Complications of Neurotologic Surgery

The treatment of vestibular schwannomas (VSs) and other skull base lesions has evolved quite remarkably since the first surgery for VS was described by Ballance in 1895. Whereas the reduction in mortality was the focus of surgical advancement in the first half of the 20th century, the reduction in morbidity associated with cranial neuropathies has been the goal since that time. This has largely been accomplished with the introduction of the microscope to neurotology, intraoperative cranial nerve monitoring, and advances in neuroanesthesia.

Despite the current low incidence of complications of neurotologic surgery, an understanding of the pathogenesis, predisposing contributing factors, and management of these complications is critical.

Preoperative Workup

Prevention of complications begins with a careful preoperative evaluation of the patient. A careful neurotologic examination will reveal preexisting neurologic deficits such as facial weakness or numbness, signs of cerebellar compression, and hydrocephalus. Preoperative imaging aids in confirming not only the tumor type and size, but also the relationship of the tumor to surrounding neurovascular structures. Tumor size and proximity to critical structures is directly related to anticipated complications and cranial nerve deficits.

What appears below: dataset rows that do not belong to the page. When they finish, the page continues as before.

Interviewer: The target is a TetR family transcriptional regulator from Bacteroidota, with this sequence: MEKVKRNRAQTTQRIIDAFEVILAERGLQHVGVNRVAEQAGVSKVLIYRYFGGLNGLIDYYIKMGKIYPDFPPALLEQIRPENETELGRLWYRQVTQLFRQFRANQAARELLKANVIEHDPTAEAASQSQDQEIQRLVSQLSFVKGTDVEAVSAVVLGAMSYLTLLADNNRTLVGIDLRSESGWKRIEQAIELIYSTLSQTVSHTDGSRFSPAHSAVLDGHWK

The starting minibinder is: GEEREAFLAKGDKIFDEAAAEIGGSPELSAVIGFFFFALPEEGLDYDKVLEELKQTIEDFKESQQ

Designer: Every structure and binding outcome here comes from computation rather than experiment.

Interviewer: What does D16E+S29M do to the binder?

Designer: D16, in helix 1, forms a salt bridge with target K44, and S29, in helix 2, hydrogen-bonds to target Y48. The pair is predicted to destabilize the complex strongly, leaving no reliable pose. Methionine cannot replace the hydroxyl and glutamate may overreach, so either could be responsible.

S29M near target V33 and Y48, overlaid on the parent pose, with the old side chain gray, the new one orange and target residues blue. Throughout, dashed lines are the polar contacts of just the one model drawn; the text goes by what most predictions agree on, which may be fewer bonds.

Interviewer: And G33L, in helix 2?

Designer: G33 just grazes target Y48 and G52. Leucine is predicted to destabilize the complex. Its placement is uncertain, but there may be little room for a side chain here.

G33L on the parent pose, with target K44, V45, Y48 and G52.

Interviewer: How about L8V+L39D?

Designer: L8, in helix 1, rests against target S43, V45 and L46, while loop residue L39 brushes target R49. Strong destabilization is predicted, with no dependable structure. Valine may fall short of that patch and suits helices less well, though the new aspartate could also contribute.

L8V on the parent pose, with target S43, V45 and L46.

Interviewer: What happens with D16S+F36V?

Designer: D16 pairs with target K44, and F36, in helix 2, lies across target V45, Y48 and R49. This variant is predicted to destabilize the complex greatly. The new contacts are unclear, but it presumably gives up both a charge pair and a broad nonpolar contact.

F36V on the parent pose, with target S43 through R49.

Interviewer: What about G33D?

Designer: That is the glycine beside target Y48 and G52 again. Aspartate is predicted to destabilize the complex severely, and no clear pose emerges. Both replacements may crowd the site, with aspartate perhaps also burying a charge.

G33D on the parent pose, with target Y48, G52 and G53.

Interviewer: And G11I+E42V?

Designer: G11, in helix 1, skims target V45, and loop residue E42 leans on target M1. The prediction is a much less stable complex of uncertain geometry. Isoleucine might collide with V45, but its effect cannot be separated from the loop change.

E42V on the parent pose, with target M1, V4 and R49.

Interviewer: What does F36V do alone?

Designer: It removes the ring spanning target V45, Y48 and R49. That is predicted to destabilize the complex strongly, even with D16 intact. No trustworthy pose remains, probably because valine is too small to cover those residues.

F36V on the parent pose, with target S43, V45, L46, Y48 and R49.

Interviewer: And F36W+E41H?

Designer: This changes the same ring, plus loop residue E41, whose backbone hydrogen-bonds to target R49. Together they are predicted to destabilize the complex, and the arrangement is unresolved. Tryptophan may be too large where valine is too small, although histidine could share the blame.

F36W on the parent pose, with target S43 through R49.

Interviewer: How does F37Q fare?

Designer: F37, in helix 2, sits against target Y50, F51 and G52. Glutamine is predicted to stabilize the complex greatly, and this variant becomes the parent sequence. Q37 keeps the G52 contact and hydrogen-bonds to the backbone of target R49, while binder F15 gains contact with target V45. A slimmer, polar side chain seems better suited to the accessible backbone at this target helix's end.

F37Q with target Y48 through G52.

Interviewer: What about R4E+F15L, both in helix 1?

An appropriate medical evaluation of the patient is also mandatory. Medical comorbidities should be identified and controlled as well as possible prior to subjecting the patient to a neurotologic procedure. At our institution, we include in the health care team an internist experienced with the care of the neurotologic patient. This expertise has greatly augmented the perioperative care of our patients.

Complications

Cerebrospinal Fluid Leak

Cerebrospinal fluid (CSF) leak is one of the most common complication of acoustic neuroma surgery, with a reported incidence of 2 to 30%. This problem persists despite advancement in acoustic tumor surgical techniques, and contributes to prolonged hospital stays and postoperative meningitis. Our current rate of CSF leak at the House Clinic is 4.3%, which compares favorably with the 9.4% incidence published in the past. Only one third of patients who experience a postoperative CSF leak require an additional procedure for control of the leak. The remaining patients are managed conservatively. We attribute this low incidence to our current intraoperative closure practice, as outlined below.

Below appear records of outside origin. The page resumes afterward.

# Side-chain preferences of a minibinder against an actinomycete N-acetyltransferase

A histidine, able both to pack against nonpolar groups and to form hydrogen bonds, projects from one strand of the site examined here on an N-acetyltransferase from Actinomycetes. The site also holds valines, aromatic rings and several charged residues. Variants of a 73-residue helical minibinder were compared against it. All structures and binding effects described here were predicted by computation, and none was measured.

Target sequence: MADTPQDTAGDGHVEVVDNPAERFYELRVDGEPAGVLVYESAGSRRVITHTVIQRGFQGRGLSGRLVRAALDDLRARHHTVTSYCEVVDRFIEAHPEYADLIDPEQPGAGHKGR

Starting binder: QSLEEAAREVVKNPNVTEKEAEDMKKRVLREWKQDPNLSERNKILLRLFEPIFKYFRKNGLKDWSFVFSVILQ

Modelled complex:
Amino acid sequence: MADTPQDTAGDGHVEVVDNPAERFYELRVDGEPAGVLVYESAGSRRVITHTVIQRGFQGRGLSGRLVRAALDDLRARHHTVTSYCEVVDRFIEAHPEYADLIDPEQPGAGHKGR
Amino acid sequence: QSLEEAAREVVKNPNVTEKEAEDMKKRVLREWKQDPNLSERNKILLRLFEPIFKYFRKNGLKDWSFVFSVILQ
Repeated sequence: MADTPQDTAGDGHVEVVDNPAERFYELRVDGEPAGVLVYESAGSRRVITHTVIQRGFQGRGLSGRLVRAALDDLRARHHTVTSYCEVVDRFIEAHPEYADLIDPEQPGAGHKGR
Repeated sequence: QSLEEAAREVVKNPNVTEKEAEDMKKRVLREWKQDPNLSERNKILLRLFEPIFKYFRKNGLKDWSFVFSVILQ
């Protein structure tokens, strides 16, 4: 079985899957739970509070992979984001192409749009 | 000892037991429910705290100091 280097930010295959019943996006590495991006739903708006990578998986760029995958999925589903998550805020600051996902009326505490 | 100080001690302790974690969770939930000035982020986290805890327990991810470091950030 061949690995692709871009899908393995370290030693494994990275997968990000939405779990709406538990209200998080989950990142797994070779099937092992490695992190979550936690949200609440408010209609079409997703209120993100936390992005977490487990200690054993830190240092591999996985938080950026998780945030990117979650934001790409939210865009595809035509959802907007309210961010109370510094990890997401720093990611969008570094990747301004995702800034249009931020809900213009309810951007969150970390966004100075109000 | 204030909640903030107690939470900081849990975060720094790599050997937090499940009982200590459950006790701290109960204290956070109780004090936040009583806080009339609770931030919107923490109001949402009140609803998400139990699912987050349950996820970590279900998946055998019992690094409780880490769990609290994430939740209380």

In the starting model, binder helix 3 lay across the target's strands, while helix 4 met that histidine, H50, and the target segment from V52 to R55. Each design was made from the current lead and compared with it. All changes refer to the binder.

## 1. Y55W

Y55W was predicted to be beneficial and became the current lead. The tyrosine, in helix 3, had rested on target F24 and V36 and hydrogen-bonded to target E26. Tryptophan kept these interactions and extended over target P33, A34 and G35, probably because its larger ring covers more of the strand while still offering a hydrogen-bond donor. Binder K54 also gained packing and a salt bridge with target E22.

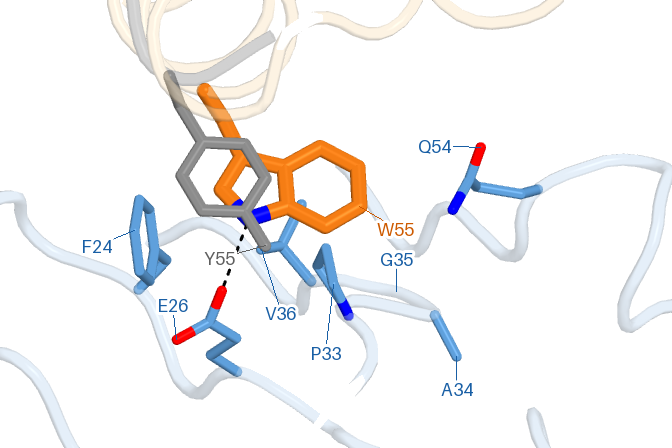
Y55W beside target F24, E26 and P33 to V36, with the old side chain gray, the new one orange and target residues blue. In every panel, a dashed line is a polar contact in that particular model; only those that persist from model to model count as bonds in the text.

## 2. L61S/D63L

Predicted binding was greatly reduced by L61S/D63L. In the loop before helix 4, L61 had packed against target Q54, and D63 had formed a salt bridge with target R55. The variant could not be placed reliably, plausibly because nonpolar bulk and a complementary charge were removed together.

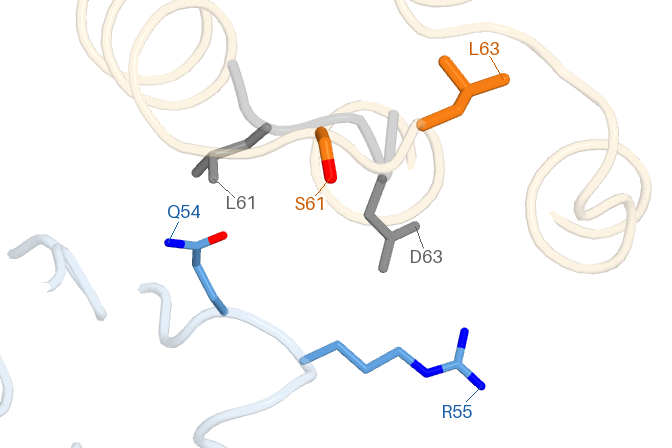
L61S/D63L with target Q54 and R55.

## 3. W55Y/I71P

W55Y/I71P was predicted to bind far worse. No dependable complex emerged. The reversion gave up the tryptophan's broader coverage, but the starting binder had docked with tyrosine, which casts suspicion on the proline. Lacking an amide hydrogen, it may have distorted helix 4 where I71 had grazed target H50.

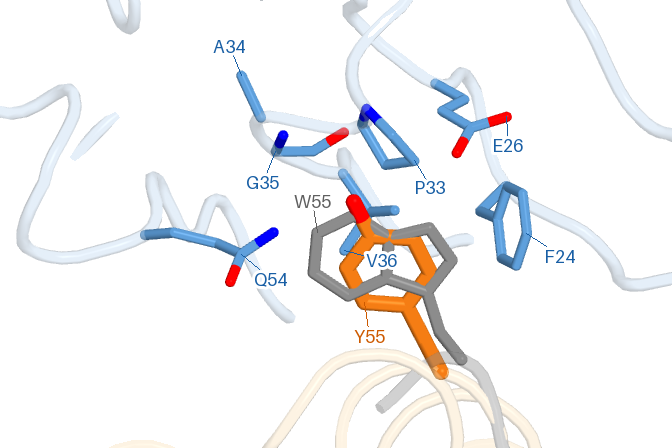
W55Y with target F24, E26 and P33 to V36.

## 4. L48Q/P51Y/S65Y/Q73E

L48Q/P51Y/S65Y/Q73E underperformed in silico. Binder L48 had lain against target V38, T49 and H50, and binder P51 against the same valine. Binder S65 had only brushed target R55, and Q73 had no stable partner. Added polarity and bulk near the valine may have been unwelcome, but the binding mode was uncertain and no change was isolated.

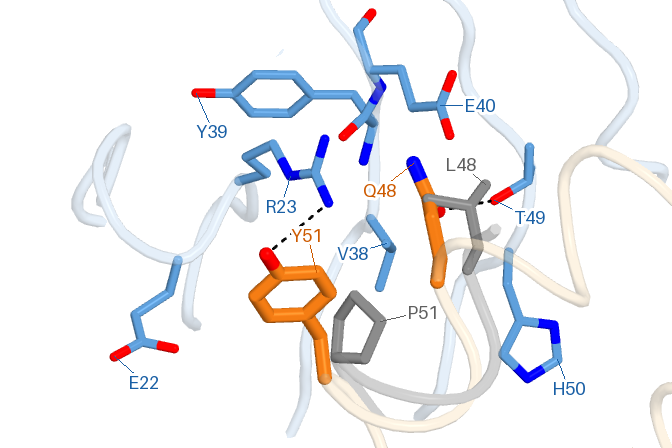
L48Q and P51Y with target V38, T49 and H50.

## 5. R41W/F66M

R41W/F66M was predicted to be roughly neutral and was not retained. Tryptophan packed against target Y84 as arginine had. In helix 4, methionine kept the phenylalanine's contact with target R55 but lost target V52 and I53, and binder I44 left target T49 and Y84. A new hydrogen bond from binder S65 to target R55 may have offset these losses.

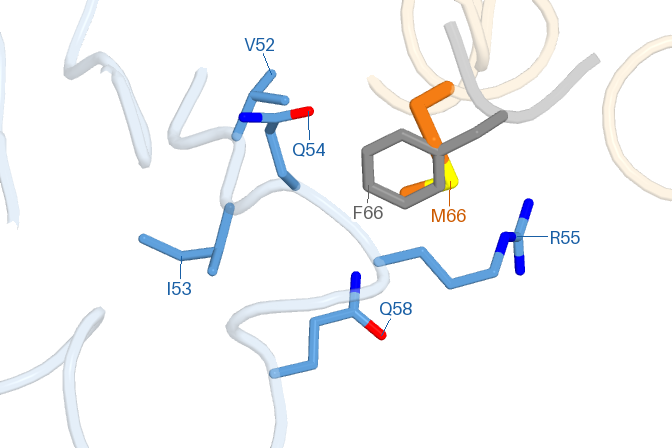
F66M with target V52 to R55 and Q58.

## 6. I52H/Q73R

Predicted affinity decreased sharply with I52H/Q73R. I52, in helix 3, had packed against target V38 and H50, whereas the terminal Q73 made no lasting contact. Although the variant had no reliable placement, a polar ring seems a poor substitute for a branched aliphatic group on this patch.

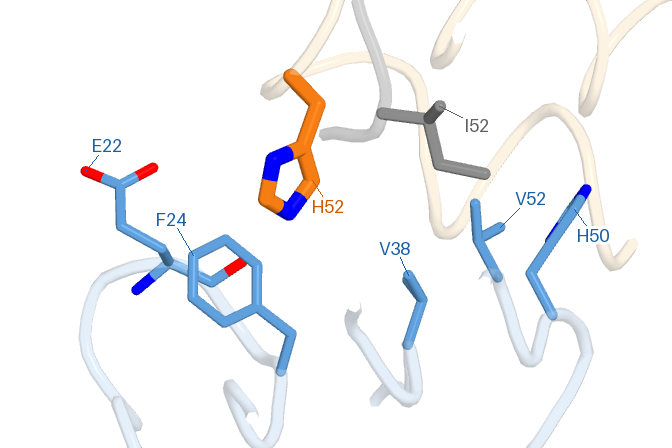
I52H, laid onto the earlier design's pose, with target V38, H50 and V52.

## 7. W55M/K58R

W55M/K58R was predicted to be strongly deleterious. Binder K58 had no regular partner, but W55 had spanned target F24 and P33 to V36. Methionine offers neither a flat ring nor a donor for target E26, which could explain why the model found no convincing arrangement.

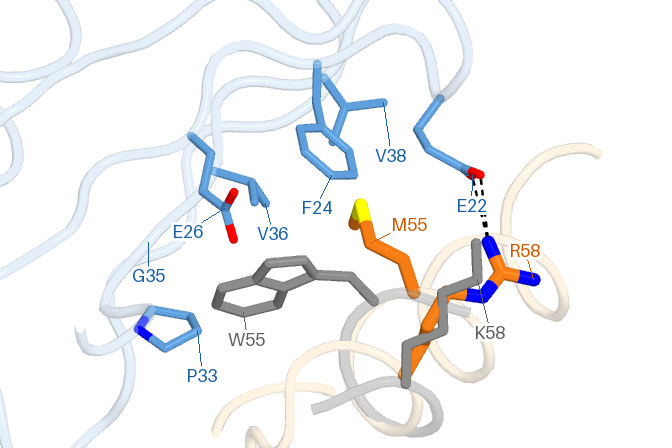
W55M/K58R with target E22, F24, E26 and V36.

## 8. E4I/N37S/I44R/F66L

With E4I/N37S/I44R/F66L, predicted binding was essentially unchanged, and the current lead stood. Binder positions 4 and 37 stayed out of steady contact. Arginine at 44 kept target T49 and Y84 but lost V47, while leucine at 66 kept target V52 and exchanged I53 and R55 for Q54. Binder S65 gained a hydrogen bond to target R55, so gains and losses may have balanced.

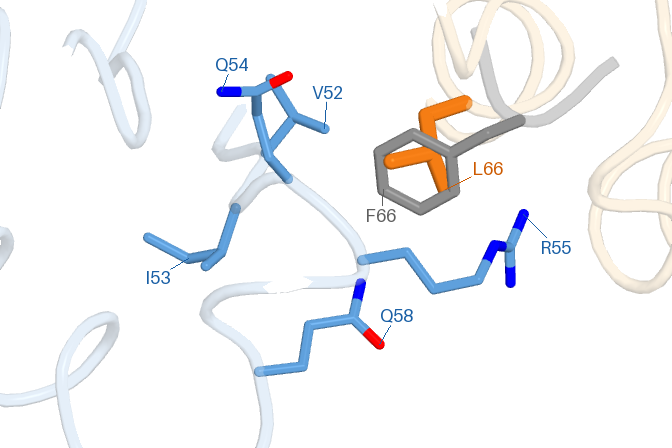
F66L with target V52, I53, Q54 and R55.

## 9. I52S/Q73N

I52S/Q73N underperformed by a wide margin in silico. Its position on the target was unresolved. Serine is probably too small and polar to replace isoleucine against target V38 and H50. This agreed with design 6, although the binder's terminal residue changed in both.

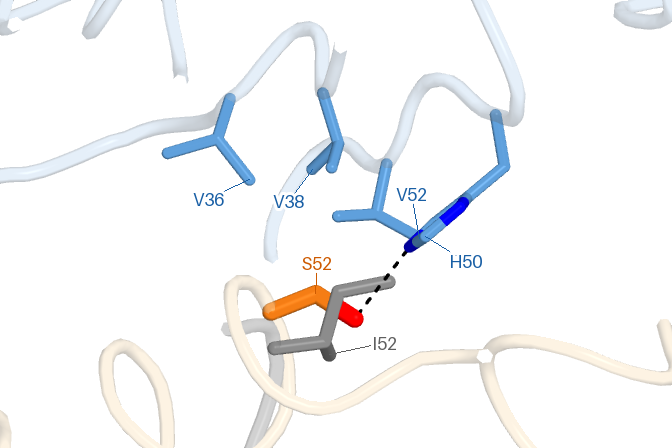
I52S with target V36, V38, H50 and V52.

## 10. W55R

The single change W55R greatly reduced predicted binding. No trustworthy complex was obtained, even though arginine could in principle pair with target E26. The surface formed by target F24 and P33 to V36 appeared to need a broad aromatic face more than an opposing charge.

In any surgical approach to acoustic neuroma, the pneumatized air cell system of the temporal bone is entered, and a potential communication between the temporal bone and the subarachnoid space can persist, resulting in leakage of CSF through the skin incision or the eustachian tube (presenting as rhinorrhea). Despite differences in technique, no significant difference in the rate of CSF leaks among the translabyrinthine, retrosigmoid, and middle fossa approaches to acoustic tumor surgery has been shown.

Closure of a translabyrinthine craniotomy involves obliteration of the partial dural defect with fat harvested from the lower abdomen. The fat is cut into strips and soaked in bacitracin. The dura is closed along the posterior fossa incision, and fat strips are tightly packed into the dural opening and the internal auditory canal (IAC), extending 2 cm into the cerebellopontine angle. Additional fat is packed in the mastoid defect. The incus is removed and the eustachian tube is filled with Surgicel mixed with bone wax, followed by muscle. The middle ear space is also obliterated with muscle. Alternatively, the incus may be left in place and the antrum packed with muscle. A titanium cranioplasty mesh is inserted over the mastoid cavity to better secure the fat grafts. Any air cells exposed during the procedure are sealed with bone wax. The wound is closed in layers and a pressure dressing is applied.

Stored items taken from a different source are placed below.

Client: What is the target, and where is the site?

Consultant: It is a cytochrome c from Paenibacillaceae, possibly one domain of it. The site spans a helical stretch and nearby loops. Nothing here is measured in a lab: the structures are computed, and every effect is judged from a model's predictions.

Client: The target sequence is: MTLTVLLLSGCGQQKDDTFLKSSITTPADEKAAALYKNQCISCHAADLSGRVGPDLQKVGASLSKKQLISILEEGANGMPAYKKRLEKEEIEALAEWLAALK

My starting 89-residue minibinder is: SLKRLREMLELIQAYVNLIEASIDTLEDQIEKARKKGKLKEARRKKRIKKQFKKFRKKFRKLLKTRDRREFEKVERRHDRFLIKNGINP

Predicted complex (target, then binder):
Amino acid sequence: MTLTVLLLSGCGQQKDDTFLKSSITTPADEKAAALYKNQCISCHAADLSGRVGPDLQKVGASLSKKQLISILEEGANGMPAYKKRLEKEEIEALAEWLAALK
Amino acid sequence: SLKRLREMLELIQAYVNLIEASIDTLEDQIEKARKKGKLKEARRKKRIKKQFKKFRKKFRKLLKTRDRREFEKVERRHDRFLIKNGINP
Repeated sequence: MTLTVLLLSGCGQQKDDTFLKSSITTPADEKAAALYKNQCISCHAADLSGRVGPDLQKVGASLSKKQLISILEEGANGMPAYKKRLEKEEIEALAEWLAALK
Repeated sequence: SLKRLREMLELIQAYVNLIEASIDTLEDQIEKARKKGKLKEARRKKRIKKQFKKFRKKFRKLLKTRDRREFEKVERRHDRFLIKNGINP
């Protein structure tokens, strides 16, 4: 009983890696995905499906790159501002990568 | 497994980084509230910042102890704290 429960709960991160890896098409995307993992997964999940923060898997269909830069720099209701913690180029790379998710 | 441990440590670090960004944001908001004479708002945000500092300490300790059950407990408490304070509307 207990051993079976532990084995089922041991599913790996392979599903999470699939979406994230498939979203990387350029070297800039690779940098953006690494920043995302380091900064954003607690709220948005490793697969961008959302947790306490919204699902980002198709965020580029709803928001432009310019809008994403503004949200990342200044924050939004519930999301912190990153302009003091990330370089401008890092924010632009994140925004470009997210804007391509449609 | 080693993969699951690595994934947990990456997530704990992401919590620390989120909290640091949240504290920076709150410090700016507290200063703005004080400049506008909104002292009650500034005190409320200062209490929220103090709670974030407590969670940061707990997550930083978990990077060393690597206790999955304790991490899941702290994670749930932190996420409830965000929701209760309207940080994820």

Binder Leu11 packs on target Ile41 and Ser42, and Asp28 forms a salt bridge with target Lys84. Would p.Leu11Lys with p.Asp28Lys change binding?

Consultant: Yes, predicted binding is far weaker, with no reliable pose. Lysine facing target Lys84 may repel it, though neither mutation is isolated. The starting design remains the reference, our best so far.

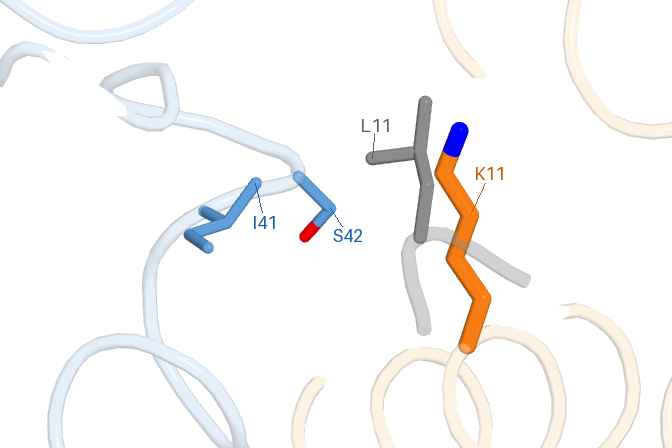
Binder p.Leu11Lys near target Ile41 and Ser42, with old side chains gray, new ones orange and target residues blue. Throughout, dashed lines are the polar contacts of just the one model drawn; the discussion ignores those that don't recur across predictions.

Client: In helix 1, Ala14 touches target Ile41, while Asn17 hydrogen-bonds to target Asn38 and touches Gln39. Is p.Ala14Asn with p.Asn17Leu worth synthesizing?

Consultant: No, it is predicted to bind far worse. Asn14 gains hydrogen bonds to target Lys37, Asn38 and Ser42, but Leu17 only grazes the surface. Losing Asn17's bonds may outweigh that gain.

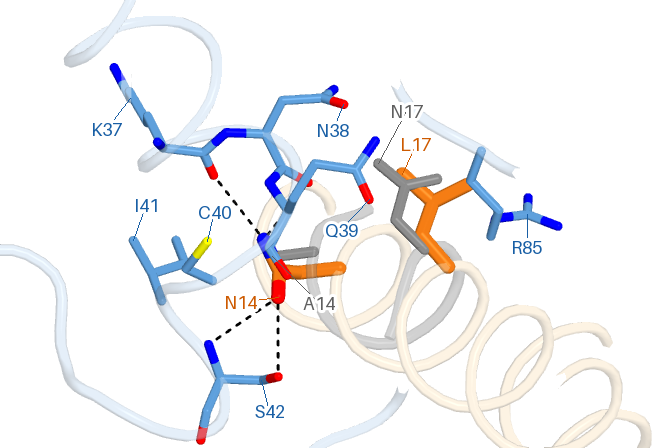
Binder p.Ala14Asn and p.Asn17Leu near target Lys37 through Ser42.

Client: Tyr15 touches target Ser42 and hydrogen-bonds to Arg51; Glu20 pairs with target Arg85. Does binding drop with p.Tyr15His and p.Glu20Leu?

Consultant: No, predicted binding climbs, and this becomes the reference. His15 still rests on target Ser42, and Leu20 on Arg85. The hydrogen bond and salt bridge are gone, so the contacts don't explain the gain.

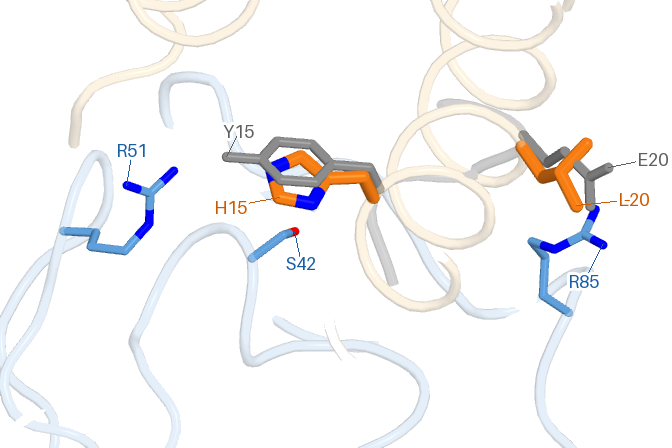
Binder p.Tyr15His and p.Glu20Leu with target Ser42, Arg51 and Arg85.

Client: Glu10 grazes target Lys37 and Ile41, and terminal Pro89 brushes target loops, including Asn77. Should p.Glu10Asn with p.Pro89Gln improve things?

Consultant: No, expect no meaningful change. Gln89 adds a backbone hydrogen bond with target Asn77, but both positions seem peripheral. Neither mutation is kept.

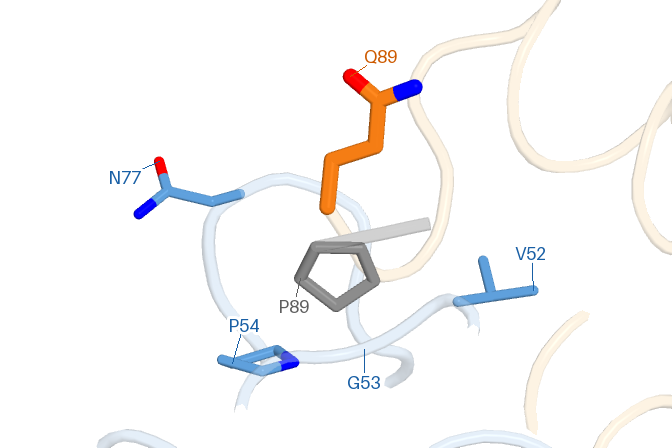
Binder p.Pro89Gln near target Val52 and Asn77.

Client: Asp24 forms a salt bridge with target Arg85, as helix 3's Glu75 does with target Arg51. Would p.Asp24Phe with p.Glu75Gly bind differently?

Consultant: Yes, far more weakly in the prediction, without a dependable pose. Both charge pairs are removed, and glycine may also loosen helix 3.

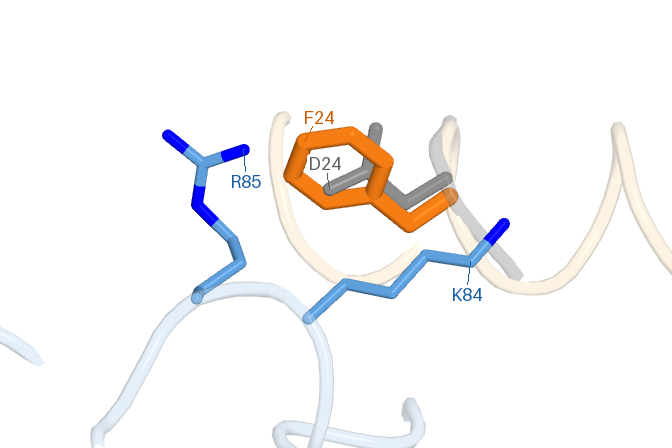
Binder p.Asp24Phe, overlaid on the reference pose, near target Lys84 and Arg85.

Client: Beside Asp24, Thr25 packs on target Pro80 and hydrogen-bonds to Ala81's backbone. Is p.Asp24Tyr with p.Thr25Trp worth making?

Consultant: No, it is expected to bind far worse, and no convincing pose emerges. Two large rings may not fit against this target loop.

Following tumor removal in a retrosigmoid approach, we prefer to use bone wax to seal all exposed air cells. The petrosal defect created after opening of the IAC is packed with abdominal fat and secured with dural suture or fibrin glue. The wound is then closed in layers, and a compressive dressing is applied.

In a middle cranial fossa approach, all exposed air cells are waxed and obliterated with abdominal fat, and the IAC is filled with abdominal fat. Air cells or dehiscences in the floor of the middle cranial fossa are waxed or covered with fascia. Following release of retraction of the temporal lobe, any dural defects are repaired with suture or fat graft. The craniotomy bone flap is replaced, the wound closed, and a pressure dressing is applied.